(Records from a dataset)
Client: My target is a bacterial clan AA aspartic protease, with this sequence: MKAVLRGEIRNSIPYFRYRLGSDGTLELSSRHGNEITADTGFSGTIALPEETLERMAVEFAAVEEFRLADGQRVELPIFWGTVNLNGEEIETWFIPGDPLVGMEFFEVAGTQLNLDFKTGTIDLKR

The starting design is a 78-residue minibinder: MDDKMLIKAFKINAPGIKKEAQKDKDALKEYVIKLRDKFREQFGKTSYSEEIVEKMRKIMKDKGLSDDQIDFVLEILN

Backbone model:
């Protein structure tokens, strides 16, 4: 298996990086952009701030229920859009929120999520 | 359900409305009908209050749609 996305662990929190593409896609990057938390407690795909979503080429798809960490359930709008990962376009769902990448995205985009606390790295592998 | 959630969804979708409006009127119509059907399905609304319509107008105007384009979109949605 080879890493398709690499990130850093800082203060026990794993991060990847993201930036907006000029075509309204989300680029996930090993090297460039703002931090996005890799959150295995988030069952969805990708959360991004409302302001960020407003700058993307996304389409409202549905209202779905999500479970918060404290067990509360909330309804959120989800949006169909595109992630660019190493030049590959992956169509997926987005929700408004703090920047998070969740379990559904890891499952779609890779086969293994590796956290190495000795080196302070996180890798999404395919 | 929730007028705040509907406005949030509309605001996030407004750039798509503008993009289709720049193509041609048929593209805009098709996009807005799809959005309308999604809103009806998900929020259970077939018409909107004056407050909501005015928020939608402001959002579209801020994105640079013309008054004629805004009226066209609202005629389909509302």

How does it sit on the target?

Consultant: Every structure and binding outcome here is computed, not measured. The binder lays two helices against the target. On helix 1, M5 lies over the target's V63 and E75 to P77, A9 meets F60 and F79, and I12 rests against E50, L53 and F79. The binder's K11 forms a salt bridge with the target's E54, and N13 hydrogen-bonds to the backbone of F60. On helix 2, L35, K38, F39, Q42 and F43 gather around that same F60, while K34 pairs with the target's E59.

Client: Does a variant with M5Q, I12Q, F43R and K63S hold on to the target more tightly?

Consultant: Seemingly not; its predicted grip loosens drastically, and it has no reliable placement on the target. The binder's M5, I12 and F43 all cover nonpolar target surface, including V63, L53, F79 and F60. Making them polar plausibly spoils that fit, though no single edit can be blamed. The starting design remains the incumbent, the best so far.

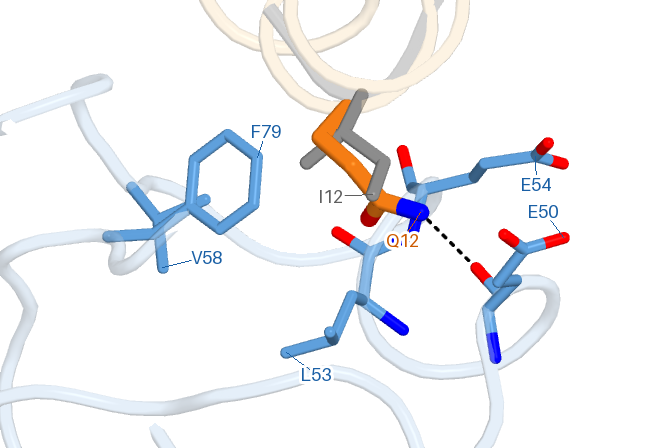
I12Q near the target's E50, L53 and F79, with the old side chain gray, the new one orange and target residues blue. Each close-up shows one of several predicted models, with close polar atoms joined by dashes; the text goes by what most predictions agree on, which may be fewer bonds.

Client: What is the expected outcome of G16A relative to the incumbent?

* * *

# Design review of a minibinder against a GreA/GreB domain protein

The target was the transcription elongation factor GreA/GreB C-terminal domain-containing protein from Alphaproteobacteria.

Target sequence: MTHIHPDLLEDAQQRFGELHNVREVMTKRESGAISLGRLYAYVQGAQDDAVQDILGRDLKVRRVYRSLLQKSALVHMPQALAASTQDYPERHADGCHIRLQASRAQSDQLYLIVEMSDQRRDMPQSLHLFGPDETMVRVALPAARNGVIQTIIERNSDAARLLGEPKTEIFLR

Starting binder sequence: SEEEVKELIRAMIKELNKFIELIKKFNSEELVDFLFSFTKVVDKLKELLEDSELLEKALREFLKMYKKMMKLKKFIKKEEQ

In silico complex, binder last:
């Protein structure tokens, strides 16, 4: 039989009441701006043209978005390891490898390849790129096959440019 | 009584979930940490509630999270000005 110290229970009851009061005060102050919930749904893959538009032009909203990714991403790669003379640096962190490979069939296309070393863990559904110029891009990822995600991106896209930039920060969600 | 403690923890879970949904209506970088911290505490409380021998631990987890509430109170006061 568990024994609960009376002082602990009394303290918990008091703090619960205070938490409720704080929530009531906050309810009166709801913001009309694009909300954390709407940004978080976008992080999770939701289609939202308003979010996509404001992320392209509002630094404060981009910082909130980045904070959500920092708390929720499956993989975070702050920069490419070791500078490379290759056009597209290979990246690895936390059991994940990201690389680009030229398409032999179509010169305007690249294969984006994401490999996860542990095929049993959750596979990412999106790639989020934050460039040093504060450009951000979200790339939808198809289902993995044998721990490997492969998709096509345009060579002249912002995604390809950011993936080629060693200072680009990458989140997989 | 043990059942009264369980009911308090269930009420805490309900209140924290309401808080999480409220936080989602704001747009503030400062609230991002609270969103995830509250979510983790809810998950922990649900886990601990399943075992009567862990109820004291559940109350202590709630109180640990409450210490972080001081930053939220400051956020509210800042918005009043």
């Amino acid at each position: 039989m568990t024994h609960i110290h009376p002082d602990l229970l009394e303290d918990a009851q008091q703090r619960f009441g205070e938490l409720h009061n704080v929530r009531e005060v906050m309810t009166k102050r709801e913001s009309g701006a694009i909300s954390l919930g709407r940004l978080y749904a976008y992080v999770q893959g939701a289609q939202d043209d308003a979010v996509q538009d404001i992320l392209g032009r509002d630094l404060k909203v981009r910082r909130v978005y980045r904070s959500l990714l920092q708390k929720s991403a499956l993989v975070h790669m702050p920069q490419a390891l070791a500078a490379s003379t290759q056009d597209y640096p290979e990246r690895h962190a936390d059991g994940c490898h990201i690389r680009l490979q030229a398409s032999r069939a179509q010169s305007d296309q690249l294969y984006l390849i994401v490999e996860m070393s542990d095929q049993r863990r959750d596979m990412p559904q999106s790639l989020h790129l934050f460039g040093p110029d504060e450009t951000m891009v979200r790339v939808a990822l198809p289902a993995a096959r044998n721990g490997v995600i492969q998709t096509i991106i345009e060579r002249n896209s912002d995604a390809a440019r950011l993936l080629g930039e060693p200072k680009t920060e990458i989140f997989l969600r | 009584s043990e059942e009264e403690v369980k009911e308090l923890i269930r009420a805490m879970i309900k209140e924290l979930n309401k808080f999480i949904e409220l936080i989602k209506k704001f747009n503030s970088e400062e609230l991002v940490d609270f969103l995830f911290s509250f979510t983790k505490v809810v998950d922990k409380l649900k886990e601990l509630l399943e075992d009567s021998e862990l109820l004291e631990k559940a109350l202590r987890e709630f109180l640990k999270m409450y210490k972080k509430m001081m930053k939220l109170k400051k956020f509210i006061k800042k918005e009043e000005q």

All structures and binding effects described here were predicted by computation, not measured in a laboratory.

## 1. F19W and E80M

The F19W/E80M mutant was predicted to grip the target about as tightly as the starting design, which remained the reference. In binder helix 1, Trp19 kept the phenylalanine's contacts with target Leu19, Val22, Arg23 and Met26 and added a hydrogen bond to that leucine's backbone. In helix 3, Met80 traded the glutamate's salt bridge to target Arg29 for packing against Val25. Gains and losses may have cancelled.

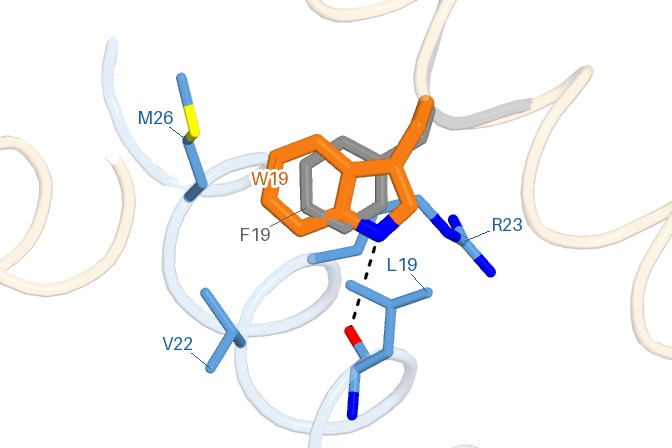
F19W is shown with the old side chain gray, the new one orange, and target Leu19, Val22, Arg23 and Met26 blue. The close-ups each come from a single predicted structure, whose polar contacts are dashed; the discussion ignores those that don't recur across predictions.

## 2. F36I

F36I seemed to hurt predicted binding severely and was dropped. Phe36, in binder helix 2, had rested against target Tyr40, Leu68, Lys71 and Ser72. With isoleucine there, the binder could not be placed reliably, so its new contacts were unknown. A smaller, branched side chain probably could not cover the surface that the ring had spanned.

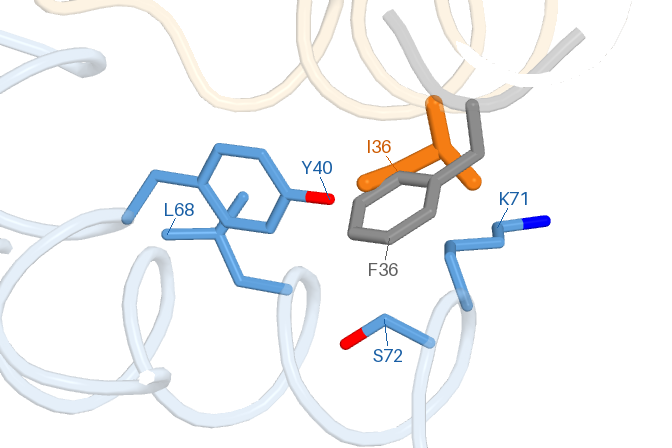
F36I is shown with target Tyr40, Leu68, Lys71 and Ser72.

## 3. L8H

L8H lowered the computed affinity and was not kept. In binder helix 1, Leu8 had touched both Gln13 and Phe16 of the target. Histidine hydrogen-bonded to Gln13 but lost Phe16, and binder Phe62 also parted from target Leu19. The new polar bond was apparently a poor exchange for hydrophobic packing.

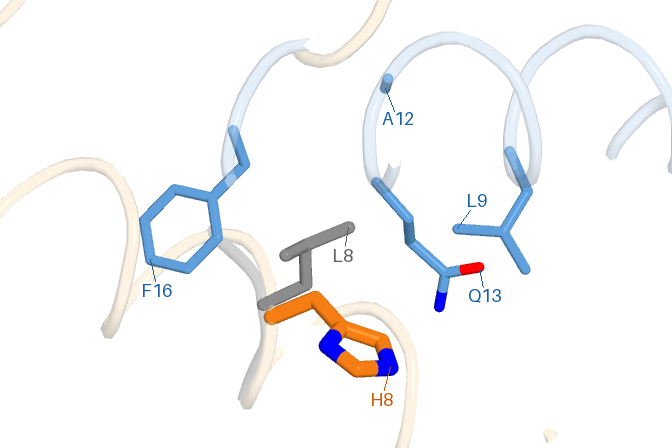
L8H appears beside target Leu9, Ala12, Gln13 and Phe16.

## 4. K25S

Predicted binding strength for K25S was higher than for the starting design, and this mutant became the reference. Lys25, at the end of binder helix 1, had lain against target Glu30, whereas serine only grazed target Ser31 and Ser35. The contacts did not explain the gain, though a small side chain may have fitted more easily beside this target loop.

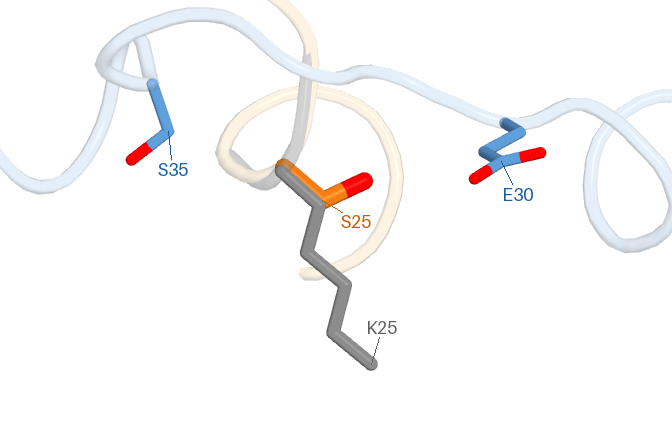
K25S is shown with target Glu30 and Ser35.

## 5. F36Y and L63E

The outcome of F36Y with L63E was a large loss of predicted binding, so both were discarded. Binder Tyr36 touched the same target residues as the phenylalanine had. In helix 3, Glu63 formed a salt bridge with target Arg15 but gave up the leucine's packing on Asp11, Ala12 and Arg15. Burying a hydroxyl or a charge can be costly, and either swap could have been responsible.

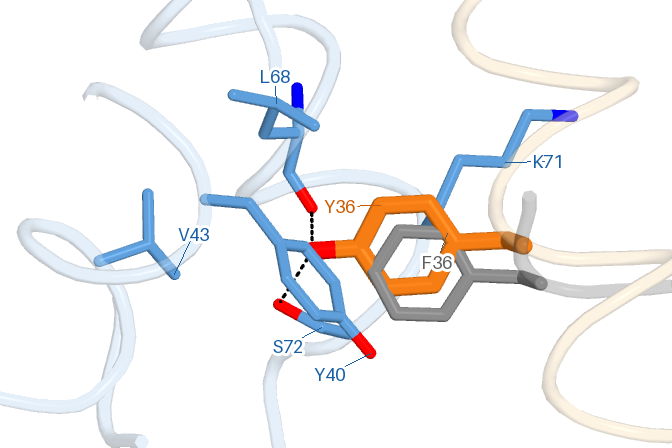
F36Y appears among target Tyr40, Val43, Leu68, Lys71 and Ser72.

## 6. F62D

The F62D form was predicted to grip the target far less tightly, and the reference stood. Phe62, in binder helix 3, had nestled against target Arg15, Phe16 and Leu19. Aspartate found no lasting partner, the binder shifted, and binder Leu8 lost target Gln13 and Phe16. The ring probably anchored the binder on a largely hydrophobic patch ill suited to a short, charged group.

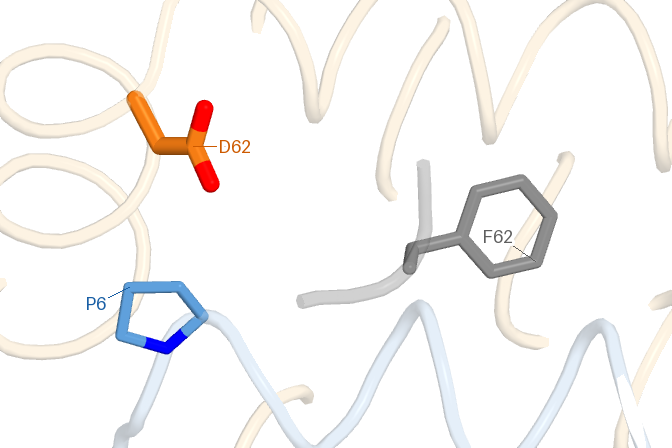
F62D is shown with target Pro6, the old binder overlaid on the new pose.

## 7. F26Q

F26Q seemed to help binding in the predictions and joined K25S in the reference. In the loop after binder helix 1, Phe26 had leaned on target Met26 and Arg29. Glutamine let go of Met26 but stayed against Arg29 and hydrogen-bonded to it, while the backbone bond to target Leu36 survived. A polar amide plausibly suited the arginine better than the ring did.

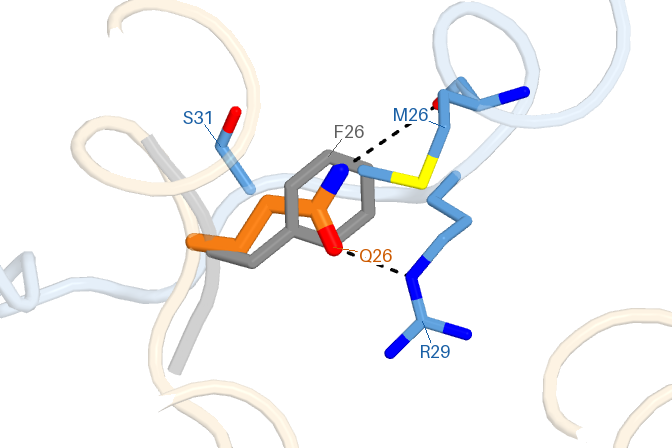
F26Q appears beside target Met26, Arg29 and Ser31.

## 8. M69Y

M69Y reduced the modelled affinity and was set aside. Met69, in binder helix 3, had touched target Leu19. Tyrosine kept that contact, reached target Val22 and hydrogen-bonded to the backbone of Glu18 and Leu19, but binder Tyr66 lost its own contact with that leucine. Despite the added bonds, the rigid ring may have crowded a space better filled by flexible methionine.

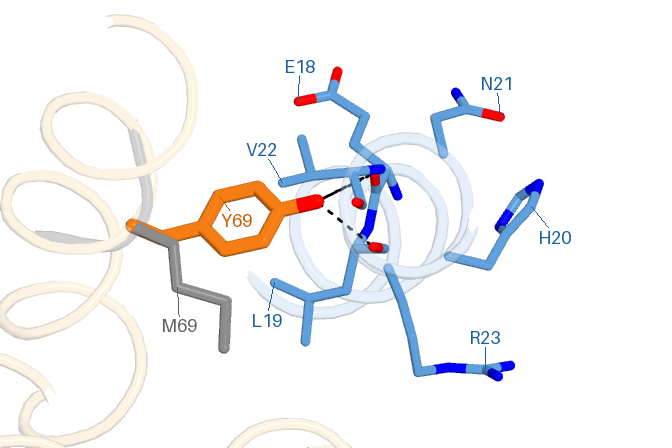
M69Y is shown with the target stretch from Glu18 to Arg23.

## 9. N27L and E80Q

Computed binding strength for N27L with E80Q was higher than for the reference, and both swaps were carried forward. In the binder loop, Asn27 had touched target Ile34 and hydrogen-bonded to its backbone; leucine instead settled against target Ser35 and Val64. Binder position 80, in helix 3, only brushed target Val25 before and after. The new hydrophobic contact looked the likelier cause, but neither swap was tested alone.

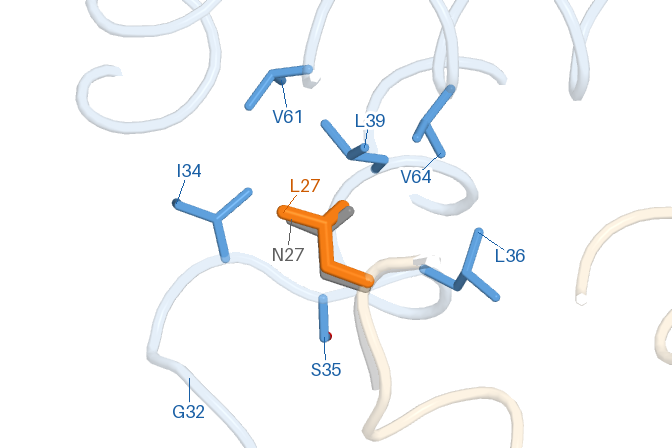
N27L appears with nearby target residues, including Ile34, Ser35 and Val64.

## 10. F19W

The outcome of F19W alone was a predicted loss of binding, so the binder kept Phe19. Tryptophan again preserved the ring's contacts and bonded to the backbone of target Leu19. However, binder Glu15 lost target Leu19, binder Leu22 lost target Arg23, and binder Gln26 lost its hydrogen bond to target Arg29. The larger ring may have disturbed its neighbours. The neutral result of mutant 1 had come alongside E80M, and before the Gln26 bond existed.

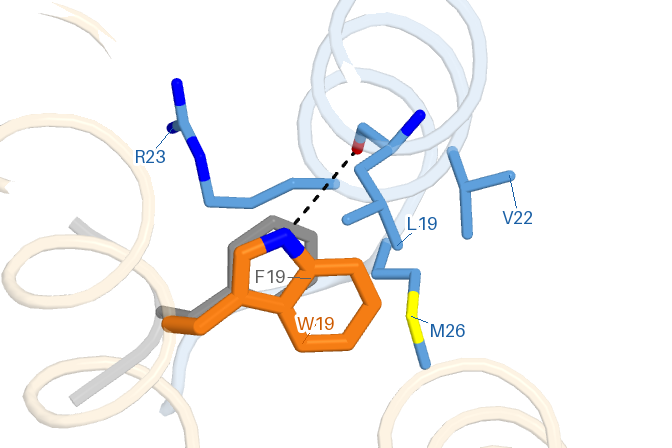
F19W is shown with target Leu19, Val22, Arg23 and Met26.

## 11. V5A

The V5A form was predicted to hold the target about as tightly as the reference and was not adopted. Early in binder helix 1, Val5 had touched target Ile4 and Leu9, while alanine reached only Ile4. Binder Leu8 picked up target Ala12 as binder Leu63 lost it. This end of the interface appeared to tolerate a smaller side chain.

* * *

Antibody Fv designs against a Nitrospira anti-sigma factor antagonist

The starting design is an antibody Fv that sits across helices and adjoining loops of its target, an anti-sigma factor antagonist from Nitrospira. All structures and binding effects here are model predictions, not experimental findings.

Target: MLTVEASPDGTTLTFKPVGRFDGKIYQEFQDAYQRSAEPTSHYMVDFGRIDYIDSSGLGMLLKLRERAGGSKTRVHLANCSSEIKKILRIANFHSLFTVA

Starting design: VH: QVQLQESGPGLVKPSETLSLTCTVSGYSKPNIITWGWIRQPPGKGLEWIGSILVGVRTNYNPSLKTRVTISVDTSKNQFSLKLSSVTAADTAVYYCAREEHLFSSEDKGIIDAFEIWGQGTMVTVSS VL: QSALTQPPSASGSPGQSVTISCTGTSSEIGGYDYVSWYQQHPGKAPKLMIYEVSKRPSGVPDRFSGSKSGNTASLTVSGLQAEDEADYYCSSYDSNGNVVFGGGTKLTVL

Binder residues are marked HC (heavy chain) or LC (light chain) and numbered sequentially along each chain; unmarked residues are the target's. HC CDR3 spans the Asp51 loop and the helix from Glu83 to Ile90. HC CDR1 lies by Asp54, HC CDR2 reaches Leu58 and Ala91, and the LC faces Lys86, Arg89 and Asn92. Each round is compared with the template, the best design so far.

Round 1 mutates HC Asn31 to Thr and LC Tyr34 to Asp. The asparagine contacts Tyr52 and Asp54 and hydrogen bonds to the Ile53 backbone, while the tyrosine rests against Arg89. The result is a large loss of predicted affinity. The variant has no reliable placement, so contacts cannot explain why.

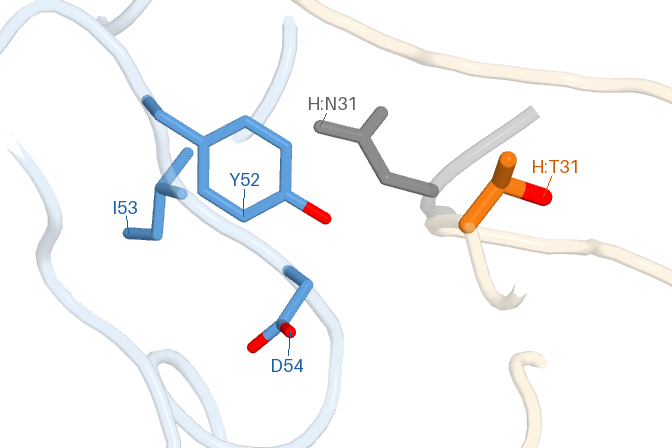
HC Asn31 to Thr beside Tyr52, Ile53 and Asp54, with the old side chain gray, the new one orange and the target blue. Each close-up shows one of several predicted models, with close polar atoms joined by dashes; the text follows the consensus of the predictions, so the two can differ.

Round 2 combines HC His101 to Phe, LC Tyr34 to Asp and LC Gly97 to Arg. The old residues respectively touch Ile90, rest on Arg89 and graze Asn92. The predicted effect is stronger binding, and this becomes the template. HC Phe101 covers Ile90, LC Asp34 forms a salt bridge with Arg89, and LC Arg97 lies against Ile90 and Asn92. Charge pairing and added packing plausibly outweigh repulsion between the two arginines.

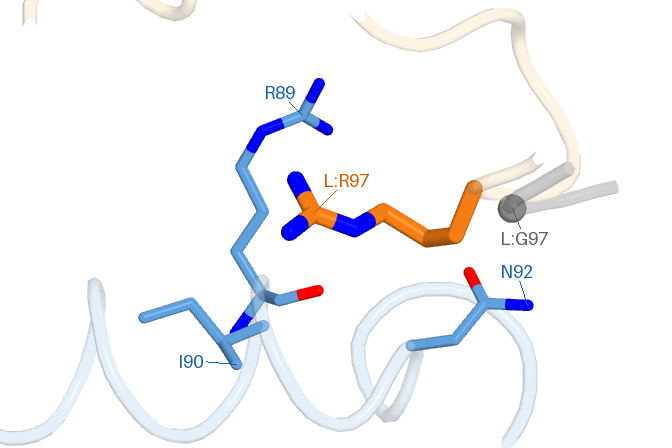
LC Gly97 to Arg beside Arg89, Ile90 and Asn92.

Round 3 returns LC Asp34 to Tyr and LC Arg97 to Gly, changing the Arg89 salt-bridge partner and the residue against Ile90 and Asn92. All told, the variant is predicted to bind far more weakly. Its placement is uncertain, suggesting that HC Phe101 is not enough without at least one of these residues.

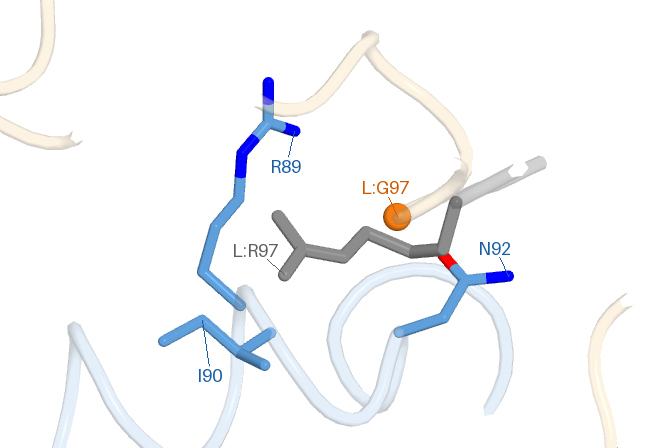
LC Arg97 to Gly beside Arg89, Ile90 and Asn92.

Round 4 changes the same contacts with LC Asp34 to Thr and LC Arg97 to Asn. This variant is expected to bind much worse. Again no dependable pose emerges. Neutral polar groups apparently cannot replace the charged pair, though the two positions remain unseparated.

**What the task asks**
Starting with the line with "16, 4: 298996990086952009701030229920859009929120999520" above and going on through the line with "How does it sit on the target?", transcribe every line exactly, both ends included, and add nothing.

**Exercise response**
């Protein structure tokens, strides 16, 4: 298996990086952009701030229920859009929120999520 | 359900409305009908209050749609 996305662990929190593409896609990057938390407690795909979503080429798809960490359930709008990962376009769902990448995205985009606390790295592998 | 959630969804979708409006009127119509059907399905609304319509107008105007384009979109949605 080879890493398709690499990130850093800082203060026990794993991060990847993201930036907006000029075509309204989300680029996930090993090297460039703002931090996005890799959150295995988030069952969805990708959360991004409302302001960020407003700058993307996304389409409202549905209202779905999500479970918060404290067990509360909330309804959120989800949006169909595109992630660019190493030049590959992956169509997926987005929700408004703090920047998070969740379990559904890891499952779609890779086969293994590796956290190495000795080196302070996180890798999404395919 | 929730007028705040509907406005949030509309605001996030407004750039798509503008993009289709720049193509041609048929593209805009098709996009807005799809959005309308999604809103009806998900929020259970077939018409909107004056407050909501005015928020939608402001959002579209801020994105640079013309008054004629805004009226066209609202005629389909509302």

How does it sit on the target?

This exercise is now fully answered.